### Task goal
Please restate word for word all lines from the one containing "Researcher: How does Ala4Lys" to the final line of the entries, and include no pictures.

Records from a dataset
╔══

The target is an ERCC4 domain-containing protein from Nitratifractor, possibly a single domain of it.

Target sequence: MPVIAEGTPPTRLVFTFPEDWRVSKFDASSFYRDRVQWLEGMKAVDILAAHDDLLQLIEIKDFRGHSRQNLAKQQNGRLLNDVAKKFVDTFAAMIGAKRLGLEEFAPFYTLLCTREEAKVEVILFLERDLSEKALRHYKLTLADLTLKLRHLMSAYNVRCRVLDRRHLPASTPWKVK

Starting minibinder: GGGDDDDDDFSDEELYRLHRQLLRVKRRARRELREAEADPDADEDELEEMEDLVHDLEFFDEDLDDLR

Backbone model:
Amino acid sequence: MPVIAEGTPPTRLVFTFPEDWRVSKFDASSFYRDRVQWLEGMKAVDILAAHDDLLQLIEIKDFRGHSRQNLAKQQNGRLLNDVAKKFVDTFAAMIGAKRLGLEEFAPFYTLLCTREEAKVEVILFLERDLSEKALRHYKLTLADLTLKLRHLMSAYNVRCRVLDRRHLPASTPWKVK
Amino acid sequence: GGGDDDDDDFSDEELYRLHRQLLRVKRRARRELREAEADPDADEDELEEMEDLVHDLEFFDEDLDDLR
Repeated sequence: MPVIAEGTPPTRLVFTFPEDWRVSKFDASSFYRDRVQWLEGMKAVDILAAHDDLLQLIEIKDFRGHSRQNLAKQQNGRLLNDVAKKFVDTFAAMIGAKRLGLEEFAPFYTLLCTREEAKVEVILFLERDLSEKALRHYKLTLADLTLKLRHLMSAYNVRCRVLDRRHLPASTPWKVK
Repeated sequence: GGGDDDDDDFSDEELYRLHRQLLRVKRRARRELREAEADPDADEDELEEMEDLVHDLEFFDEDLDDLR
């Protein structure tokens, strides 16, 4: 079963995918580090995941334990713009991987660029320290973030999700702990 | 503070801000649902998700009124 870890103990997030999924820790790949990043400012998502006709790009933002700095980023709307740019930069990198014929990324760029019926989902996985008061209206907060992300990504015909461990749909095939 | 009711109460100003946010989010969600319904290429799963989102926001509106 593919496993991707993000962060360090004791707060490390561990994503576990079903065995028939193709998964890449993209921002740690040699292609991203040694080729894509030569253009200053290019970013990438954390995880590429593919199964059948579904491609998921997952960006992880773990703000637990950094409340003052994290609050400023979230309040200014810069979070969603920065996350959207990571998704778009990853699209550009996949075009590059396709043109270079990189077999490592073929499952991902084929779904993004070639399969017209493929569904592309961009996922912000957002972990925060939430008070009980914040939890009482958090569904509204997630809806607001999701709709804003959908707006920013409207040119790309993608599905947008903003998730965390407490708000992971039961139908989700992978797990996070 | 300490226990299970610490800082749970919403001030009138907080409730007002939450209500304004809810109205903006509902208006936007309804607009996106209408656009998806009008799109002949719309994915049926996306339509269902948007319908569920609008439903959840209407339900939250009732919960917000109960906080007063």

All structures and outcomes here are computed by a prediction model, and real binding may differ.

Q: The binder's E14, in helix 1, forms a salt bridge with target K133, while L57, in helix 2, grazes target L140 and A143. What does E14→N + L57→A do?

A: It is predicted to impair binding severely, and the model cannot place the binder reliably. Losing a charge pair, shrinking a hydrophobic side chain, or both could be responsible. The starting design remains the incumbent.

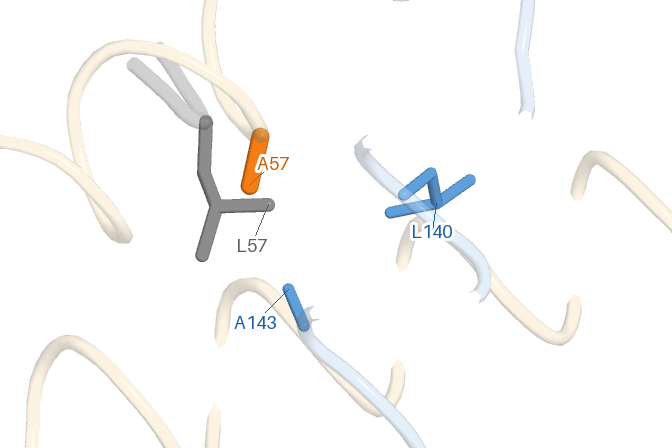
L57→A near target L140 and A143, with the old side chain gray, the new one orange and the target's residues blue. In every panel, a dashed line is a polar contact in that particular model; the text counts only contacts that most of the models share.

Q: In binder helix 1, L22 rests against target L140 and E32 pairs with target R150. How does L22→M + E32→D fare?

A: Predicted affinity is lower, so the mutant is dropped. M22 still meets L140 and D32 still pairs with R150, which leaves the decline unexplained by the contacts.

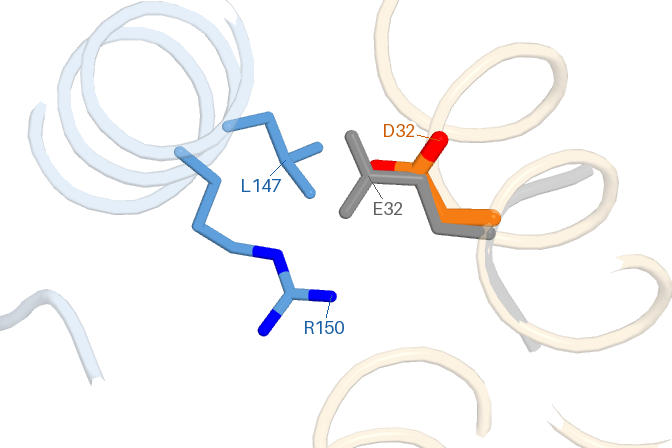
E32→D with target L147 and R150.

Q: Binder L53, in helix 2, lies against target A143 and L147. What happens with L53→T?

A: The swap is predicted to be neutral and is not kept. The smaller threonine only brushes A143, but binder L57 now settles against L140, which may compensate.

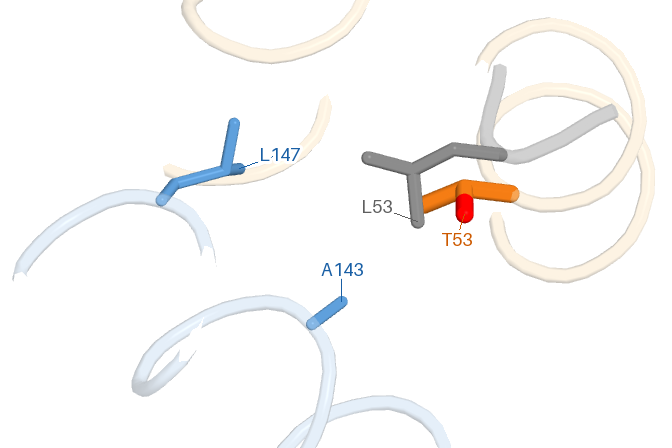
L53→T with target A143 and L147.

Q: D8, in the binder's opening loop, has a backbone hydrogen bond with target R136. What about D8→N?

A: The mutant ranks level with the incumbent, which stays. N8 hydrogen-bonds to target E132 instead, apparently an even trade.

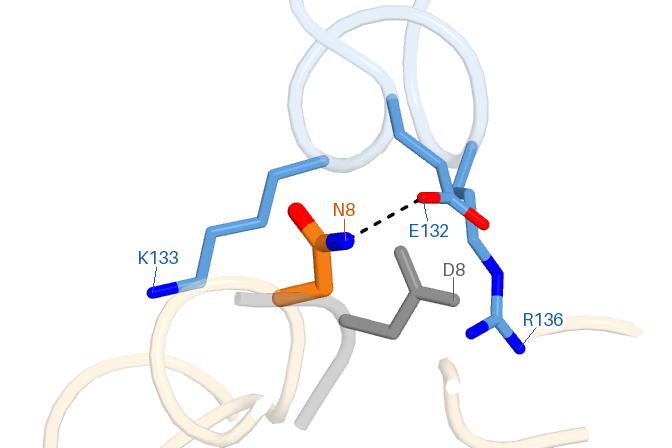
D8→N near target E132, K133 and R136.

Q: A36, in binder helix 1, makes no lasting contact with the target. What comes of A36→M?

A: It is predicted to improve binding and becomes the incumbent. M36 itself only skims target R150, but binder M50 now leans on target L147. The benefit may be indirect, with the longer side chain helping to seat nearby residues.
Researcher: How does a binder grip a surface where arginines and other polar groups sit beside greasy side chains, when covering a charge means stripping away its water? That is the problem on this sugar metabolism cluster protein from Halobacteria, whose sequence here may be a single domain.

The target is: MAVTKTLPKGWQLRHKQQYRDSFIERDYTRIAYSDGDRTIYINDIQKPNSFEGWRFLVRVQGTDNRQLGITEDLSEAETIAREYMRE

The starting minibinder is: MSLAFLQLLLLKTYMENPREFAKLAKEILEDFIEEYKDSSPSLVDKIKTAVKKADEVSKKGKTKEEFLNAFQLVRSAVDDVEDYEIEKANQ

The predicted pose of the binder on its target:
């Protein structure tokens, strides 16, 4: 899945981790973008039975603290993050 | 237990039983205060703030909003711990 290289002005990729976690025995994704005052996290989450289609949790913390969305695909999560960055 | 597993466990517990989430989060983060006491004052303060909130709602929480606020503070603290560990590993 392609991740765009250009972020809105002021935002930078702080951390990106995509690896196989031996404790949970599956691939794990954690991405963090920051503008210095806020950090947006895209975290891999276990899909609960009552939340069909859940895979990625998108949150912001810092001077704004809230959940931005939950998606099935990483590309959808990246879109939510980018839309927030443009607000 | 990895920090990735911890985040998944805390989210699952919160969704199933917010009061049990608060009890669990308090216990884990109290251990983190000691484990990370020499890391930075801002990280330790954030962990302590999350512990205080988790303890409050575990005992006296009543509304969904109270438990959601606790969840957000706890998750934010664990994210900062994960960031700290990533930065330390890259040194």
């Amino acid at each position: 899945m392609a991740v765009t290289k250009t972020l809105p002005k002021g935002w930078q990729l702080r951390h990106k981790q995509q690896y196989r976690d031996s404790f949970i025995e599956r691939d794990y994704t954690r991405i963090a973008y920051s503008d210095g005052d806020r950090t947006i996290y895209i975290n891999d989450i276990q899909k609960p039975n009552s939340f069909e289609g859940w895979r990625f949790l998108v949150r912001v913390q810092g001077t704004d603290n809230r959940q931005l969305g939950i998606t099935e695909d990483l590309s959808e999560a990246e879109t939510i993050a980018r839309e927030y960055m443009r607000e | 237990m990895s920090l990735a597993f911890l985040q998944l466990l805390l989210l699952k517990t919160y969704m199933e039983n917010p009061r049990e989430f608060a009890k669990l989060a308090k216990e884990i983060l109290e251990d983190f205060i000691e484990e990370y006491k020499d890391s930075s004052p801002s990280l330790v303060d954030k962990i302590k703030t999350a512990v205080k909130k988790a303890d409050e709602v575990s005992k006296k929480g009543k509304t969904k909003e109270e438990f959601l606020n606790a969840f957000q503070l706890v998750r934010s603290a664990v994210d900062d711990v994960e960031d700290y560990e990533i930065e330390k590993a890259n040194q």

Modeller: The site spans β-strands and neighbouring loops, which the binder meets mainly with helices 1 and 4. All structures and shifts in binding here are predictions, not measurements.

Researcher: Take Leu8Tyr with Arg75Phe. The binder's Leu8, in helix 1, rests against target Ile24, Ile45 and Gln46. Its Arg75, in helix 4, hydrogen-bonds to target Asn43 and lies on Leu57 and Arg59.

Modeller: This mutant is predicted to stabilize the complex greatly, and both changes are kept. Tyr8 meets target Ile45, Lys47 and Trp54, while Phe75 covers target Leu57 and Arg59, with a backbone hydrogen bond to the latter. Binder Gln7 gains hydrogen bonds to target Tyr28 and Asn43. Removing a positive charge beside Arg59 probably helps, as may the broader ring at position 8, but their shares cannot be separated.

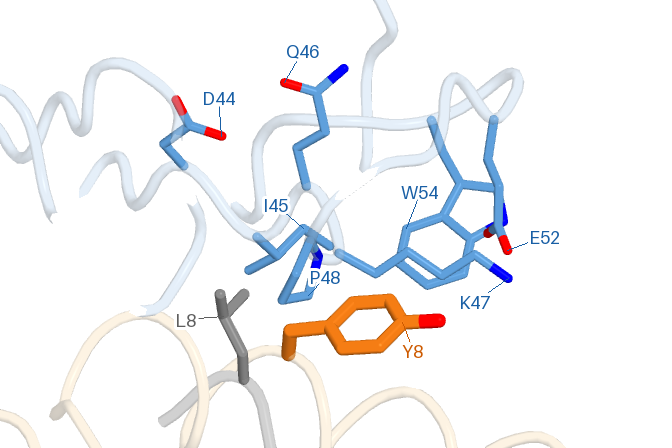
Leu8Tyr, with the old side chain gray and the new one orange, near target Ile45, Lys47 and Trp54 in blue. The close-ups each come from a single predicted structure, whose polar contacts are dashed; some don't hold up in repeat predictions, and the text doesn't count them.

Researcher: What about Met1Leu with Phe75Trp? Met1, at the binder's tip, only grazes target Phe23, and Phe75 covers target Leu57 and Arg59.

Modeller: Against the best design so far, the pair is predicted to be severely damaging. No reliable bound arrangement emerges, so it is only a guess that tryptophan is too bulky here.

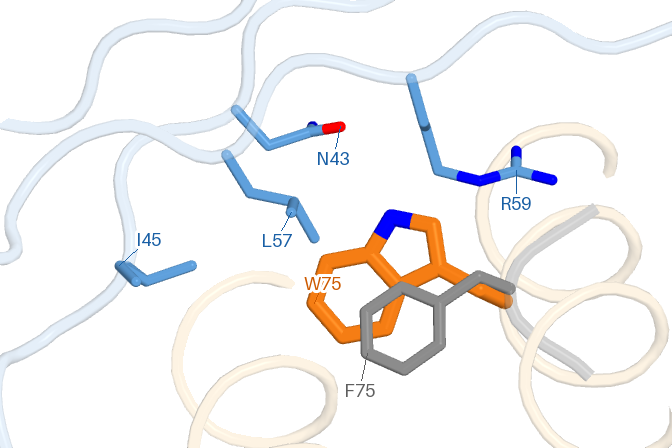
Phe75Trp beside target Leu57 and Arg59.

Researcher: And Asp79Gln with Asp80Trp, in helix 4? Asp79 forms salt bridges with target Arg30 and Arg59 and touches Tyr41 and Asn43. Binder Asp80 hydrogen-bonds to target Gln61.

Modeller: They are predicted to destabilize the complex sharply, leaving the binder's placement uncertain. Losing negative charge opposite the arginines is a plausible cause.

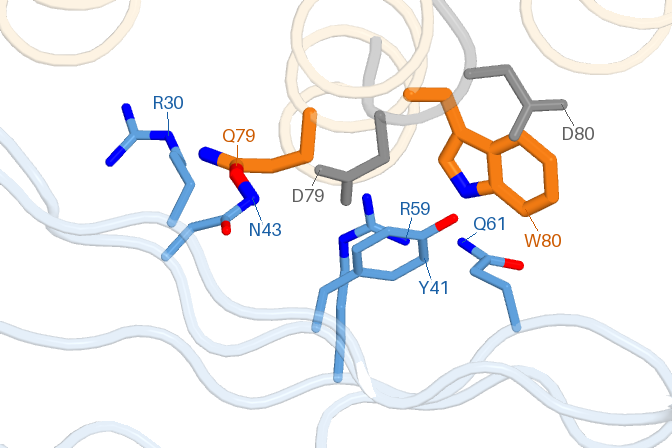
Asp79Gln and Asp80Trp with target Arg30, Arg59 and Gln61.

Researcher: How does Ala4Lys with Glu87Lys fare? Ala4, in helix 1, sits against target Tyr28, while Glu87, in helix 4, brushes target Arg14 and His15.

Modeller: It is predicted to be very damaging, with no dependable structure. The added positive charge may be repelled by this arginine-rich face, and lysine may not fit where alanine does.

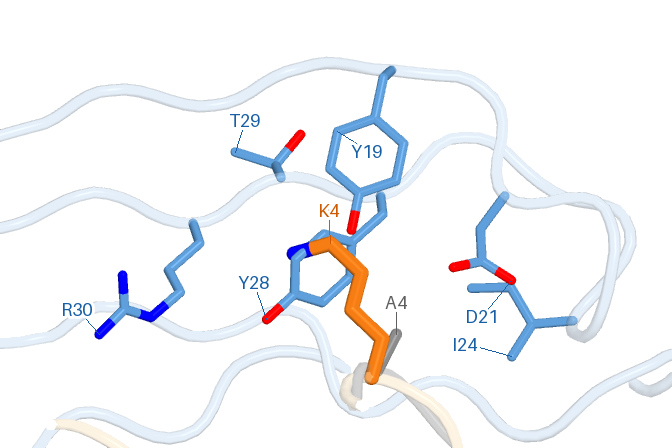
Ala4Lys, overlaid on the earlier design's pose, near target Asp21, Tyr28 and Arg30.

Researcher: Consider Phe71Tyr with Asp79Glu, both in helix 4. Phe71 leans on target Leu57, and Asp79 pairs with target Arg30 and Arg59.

╚══

### Answer to this problem
Researcher: How does Ala4Lys with Glu87Lys fare? Ala4, in helix 1, sits against target Tyr28, while Glu87, in helix 4, brushes target Arg14 and His15.

Modeller: It is predicted to be very damaging, with no dependable structure. The added positive charge may be repelled by this arginine-rich face, and lysine may not fit where alanine does.

Ala4Lys, overlaid on the earlier design's pose, near target Asp21, Tyr28 and Arg30.

Researcher: Consider Phe71Tyr with Asp79Glu, both in helix 4. Phe71 leans on target Leu57, and Asp79 pairs with target Arg30 and Arg59.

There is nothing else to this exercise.